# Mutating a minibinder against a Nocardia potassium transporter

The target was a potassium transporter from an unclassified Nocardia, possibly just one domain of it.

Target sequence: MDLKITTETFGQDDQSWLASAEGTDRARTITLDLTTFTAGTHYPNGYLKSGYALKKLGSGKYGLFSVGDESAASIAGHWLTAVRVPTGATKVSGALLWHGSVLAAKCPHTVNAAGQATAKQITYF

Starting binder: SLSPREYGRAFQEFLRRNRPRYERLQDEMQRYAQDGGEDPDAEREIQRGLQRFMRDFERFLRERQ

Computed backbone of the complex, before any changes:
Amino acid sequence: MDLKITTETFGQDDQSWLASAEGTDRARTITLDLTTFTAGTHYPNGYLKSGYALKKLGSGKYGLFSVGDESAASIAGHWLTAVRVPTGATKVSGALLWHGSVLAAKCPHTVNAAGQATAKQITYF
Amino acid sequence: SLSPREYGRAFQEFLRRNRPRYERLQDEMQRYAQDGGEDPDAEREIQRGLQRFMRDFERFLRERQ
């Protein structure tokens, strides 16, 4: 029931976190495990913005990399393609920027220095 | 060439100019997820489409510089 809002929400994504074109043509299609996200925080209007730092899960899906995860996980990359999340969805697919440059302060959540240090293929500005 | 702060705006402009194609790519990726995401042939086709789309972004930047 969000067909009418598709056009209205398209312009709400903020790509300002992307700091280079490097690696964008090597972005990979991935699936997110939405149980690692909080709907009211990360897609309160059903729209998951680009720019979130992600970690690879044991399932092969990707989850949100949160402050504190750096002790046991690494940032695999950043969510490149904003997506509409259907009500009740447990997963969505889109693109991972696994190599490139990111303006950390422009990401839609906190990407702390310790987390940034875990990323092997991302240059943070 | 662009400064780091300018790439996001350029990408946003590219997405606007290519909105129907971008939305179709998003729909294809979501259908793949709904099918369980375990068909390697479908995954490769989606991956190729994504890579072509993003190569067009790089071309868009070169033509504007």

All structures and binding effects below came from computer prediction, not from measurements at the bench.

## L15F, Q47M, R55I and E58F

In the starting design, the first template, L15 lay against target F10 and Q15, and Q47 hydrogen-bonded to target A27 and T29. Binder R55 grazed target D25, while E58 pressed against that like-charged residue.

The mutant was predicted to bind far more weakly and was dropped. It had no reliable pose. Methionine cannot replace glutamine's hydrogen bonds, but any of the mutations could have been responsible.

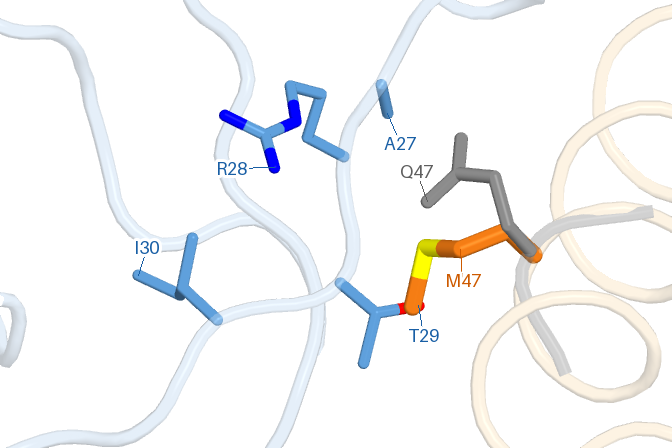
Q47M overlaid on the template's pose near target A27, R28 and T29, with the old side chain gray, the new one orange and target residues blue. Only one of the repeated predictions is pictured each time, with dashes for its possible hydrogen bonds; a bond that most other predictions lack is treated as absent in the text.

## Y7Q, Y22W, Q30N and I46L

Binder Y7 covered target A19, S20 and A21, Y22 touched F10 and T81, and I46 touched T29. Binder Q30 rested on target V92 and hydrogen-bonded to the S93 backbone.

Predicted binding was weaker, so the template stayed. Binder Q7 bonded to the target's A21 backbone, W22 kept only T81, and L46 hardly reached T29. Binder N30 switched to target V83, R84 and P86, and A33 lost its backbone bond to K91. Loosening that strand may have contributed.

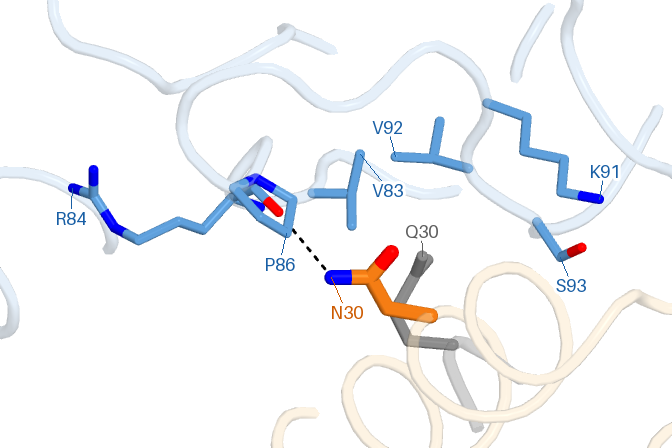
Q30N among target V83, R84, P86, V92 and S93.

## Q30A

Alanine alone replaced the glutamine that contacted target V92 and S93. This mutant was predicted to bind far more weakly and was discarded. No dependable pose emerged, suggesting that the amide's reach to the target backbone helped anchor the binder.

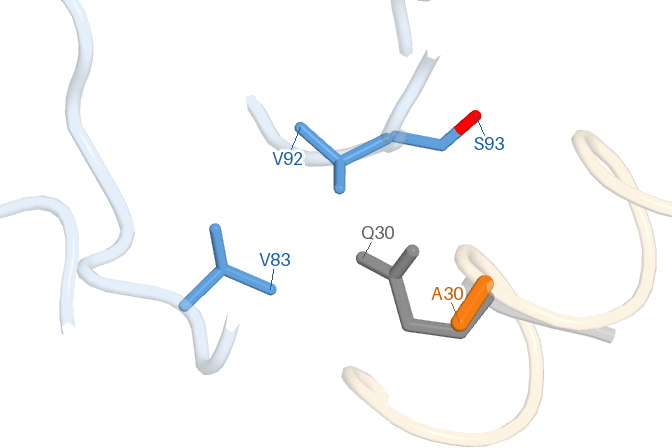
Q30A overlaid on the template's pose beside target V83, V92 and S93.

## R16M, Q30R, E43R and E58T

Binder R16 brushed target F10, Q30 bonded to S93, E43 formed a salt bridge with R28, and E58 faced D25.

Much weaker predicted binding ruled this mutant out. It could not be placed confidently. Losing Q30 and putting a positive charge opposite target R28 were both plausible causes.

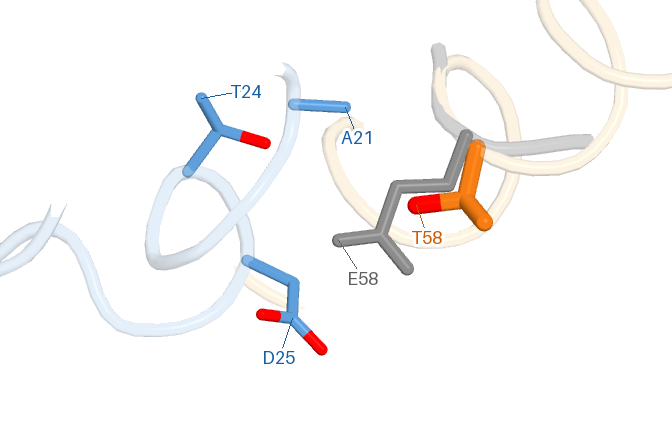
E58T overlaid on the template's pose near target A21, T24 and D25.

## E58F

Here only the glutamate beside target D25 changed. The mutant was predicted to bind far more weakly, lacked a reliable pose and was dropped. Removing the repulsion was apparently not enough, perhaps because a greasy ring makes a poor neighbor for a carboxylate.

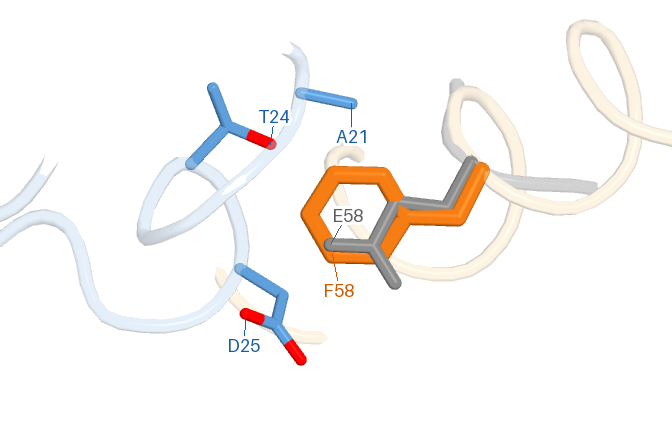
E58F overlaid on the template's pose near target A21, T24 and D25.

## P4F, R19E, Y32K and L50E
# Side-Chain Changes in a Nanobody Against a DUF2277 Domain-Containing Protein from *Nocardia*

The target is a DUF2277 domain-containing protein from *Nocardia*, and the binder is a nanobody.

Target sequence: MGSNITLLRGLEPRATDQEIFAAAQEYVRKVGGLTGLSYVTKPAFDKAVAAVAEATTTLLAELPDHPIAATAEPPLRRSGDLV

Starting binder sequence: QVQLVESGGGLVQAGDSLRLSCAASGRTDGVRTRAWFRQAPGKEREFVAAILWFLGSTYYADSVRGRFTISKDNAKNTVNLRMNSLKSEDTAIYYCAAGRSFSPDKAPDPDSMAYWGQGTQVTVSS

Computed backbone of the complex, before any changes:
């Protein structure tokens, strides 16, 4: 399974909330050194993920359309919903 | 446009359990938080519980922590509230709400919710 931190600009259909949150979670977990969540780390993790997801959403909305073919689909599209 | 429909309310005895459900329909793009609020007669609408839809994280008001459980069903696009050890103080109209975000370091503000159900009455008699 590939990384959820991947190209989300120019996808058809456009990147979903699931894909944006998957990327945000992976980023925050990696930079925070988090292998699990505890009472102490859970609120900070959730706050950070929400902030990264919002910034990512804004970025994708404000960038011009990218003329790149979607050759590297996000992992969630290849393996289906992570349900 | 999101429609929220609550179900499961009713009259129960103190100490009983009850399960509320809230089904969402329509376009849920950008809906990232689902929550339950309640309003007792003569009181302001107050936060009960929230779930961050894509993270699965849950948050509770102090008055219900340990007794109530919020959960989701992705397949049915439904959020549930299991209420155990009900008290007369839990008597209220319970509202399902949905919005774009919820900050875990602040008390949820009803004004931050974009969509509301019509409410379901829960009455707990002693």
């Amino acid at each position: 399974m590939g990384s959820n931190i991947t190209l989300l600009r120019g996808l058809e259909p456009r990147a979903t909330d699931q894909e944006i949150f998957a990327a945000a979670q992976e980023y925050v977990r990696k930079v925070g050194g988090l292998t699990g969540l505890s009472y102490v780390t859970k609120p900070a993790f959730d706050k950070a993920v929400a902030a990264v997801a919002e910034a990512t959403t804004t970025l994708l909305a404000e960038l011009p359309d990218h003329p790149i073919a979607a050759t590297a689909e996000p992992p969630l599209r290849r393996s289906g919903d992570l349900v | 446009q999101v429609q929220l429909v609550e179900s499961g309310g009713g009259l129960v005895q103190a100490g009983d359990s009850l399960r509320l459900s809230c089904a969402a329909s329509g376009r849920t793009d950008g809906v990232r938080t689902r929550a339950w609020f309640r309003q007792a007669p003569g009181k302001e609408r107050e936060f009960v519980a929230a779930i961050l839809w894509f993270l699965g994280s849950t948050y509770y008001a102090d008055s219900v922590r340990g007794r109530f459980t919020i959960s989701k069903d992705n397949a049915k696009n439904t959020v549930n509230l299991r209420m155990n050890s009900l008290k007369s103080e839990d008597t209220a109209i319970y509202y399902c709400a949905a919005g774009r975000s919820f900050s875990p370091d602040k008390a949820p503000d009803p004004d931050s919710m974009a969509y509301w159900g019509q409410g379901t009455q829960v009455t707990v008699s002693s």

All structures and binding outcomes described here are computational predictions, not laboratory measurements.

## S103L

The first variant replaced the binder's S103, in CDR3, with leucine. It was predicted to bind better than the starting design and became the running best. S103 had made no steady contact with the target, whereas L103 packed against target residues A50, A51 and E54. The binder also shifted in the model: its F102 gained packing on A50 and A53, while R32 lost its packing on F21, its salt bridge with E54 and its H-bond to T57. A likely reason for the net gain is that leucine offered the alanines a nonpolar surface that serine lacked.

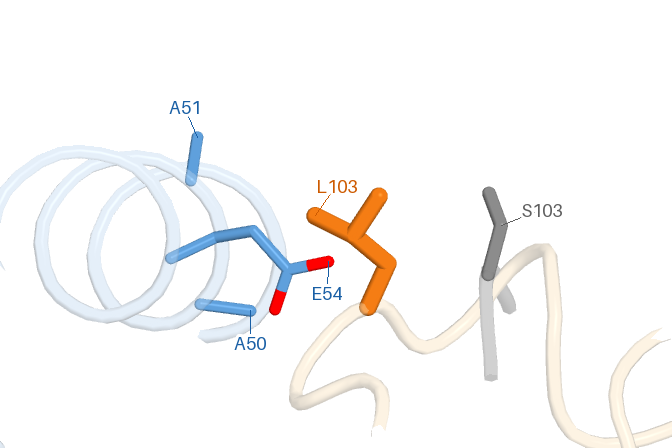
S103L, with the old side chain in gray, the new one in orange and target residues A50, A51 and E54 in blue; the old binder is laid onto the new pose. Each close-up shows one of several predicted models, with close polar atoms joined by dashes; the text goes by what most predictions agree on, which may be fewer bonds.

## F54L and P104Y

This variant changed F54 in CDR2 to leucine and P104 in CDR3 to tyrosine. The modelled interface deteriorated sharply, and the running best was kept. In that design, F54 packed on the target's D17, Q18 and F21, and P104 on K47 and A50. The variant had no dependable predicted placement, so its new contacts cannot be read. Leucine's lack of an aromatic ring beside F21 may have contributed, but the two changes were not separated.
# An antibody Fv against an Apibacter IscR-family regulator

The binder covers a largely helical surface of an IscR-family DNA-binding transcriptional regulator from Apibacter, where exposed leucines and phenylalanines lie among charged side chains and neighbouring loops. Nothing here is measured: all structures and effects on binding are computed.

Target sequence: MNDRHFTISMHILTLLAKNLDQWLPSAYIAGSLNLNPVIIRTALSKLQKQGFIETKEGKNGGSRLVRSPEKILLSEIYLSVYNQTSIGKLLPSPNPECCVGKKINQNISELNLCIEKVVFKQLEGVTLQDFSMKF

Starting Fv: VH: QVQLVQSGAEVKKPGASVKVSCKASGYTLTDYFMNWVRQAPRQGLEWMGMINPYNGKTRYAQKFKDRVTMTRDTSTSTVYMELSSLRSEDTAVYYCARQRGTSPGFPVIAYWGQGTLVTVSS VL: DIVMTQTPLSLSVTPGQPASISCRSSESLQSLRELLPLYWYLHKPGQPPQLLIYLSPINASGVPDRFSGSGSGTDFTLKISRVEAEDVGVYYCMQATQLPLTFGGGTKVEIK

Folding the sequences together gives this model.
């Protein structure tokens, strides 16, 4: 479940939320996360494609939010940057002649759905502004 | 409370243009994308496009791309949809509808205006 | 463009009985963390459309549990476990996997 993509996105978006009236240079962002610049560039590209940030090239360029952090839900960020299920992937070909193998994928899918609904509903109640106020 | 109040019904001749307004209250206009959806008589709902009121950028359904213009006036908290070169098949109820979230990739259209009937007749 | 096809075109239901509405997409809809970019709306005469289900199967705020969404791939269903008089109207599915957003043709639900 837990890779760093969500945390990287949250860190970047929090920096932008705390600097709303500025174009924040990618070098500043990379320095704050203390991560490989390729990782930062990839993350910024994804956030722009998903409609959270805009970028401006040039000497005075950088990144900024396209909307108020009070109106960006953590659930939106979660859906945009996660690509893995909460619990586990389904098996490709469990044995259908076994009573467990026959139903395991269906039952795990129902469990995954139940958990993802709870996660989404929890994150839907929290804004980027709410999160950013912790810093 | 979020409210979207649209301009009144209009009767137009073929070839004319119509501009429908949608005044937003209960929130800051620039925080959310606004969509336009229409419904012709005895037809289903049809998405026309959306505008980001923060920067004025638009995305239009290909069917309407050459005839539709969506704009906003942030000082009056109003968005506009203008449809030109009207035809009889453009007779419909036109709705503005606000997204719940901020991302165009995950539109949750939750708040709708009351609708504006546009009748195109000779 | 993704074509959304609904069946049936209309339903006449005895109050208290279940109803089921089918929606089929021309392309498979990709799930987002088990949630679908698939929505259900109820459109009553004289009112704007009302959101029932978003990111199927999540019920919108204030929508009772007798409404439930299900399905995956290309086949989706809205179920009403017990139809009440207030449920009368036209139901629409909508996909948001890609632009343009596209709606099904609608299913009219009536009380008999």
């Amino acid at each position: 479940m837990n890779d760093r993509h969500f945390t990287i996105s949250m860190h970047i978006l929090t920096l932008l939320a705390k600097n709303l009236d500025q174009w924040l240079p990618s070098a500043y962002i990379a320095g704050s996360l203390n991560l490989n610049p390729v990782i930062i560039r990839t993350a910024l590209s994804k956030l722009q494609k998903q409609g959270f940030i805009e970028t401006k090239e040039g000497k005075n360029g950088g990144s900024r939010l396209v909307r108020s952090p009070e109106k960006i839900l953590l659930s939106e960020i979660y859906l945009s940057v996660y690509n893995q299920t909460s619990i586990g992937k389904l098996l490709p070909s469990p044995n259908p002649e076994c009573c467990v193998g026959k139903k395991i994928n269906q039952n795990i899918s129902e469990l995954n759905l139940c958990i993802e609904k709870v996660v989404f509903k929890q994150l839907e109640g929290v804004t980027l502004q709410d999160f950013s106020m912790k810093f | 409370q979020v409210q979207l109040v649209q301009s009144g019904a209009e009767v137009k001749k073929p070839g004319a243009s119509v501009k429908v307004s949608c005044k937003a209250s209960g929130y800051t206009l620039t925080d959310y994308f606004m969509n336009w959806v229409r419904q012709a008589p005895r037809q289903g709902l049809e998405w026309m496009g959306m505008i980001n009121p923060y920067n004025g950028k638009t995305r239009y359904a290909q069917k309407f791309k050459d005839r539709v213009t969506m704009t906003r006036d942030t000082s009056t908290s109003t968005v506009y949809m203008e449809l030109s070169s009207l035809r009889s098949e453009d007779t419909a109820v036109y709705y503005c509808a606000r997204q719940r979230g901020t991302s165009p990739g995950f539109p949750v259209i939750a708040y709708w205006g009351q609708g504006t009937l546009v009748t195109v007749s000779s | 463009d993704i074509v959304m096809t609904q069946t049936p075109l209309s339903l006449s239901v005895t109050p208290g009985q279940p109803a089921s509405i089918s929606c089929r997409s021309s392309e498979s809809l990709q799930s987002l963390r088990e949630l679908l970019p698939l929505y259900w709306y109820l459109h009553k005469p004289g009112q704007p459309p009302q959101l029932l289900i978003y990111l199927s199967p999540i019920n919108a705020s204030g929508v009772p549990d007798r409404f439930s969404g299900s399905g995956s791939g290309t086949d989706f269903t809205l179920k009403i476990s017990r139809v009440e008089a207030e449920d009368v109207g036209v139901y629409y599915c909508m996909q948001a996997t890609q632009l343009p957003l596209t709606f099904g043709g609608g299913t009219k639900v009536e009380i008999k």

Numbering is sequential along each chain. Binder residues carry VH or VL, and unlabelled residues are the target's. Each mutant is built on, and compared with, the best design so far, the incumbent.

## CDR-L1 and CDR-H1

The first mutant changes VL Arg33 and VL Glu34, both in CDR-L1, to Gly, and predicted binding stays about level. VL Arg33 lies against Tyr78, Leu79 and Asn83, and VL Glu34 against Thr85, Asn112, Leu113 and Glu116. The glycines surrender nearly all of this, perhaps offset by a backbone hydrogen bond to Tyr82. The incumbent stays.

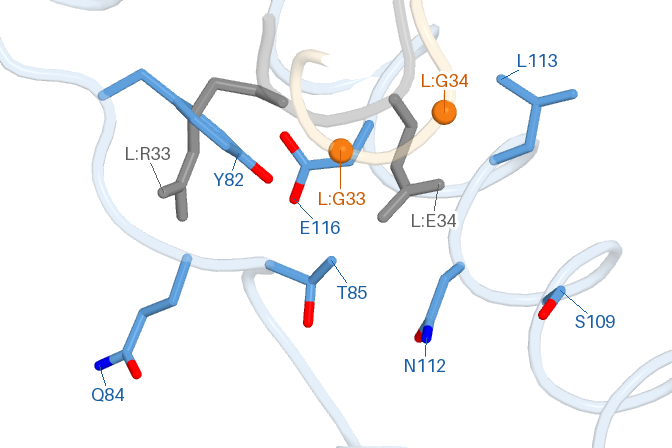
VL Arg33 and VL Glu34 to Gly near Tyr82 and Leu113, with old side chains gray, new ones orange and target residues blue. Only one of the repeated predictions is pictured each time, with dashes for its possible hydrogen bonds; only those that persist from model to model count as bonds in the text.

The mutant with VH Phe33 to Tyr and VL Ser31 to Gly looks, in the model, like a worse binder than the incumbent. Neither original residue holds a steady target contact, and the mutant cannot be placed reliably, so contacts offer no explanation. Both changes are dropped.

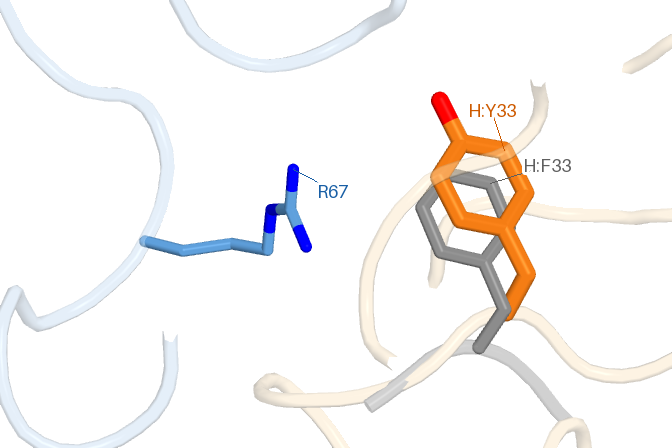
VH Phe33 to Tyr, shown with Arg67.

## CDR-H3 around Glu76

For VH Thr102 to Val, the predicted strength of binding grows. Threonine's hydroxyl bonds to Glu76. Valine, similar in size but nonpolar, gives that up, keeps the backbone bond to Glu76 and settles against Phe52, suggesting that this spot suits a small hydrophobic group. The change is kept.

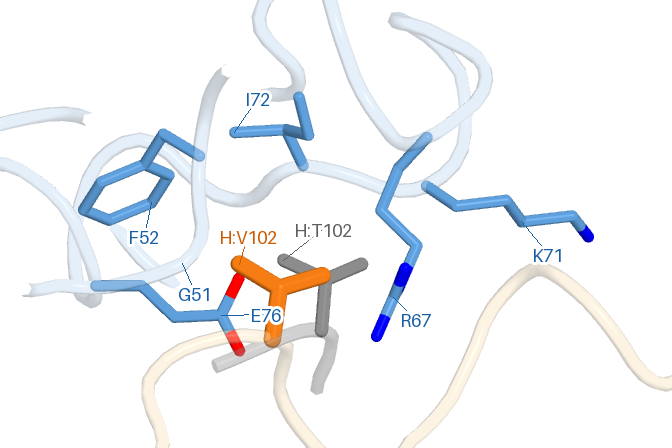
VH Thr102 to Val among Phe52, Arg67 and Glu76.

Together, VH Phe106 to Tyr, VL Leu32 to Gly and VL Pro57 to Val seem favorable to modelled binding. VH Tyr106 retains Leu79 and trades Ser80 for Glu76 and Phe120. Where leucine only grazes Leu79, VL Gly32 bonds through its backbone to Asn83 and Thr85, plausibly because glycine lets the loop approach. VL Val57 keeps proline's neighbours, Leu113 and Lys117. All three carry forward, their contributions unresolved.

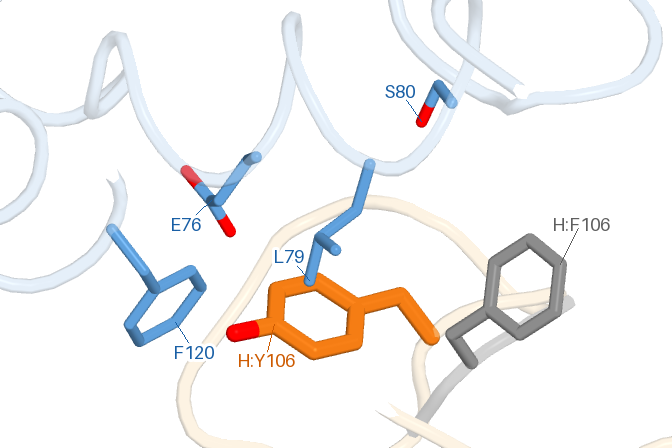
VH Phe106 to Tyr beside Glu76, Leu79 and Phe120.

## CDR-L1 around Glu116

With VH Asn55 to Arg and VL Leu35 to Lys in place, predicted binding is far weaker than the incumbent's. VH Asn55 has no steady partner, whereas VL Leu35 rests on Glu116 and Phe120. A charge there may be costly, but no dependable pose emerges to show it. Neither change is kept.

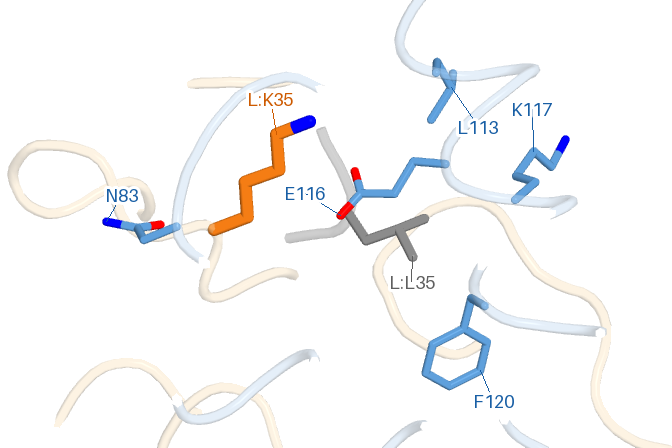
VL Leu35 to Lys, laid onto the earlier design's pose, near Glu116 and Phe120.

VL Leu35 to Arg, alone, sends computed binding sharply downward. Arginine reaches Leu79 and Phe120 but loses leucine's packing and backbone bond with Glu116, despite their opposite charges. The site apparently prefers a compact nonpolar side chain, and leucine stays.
● ● ●
Copy out each line carrying the string "apparently" from the data.

Here only the glutamate beside target D25 changed. The mutant was predicted to bind far more weakly, lacked a reliable pose and was dropped. Removing the repulsion was apparently not enough, perhaps because a greasy ring makes a poor neighbor for a carboxylate.
VL Leu35 to Arg, alone, sends computed binding sharply downward. Arginine reaches Leu79 and Phe120 but loses leucine's packing and backbone bond with Glu116, despite their opposite charges. The site apparently prefers a compact nonpolar side chain, and leucine stays.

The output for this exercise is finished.